До него у нас были козлята как козлята. Самые первые, которых я помню, родились втроем от одной катьки; они были рыженькие, мокрые, жалкие и очень орастые. Мать и бабушка принесли их вечером откуда-то извне, должно быть, из амбара, и, засветив копчушку, пытались выпоить молоком. Но эти новорожденные крикуны вышли явными заморышами, они только верещали, не хотели или не умели пить молоко и вообще не желали жить в морозном темном мире, куда явились не по своей воле.
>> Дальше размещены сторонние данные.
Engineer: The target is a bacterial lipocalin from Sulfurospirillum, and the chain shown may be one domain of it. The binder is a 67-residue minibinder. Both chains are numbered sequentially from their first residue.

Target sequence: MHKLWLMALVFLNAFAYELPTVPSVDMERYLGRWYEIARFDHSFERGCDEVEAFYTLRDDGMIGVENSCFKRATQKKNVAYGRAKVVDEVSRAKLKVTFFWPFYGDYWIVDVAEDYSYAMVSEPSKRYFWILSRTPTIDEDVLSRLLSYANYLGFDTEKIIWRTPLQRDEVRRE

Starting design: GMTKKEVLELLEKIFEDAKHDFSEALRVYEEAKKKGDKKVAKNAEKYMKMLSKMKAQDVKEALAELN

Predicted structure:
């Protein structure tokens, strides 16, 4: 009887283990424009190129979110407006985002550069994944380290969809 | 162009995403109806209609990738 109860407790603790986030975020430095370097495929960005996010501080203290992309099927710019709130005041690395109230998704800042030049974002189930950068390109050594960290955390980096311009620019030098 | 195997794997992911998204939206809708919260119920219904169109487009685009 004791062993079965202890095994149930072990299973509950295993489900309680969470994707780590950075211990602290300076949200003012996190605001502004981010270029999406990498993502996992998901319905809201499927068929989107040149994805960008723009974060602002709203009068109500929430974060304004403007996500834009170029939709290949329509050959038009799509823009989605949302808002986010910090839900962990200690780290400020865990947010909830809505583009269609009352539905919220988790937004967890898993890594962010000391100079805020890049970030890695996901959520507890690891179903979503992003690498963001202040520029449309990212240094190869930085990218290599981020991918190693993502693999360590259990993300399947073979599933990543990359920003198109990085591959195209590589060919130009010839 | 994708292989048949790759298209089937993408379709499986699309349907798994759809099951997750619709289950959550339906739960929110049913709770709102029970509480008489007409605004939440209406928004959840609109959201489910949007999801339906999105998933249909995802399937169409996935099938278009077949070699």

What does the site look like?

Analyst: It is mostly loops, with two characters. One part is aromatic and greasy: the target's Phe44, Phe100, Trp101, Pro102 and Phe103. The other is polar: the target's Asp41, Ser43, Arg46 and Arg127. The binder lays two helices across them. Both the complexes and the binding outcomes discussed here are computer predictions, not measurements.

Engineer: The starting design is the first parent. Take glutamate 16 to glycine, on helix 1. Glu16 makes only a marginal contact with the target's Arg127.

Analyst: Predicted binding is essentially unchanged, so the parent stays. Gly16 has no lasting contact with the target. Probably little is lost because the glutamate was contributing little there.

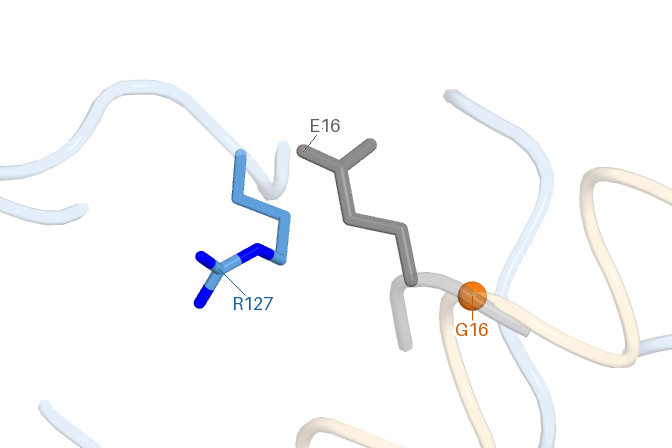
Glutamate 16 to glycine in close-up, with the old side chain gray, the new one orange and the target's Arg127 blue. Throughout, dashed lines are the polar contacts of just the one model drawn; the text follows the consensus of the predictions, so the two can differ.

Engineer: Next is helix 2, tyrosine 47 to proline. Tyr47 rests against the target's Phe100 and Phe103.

Было много крику, слез и проклятий в адрес этой жизни. Бабушка пробовала вливать молоко в козлят насильно чайной ложкой, потом пришла к выводу, что молоко холодное, — а дело случилось в конце зимы, и в избе еще стоял легкий морозец. Проклиная и козу, и козлят, и меня, из-за кого приходится так страдать, она нагревала ложку с молоком на пламени копчушки и вновь совала ее в рот козлятам, пока не догадалась, что теперь обжигает их. Так эти дохляки и отказались от счастья жить на свете, и бабушка в гневе воскликнула:
— Выкинь их в амбар, пусть подыхают!
А меня отправили спать. Проснувшись, я первым делом спросил, где козлята, на что бабушка так же гневно отозвалась:
— Окоркли!
Я собрался заплакать, но мать объяснила:
— Коза молока почти не дала, нечем поить, да и слабенькие они родились.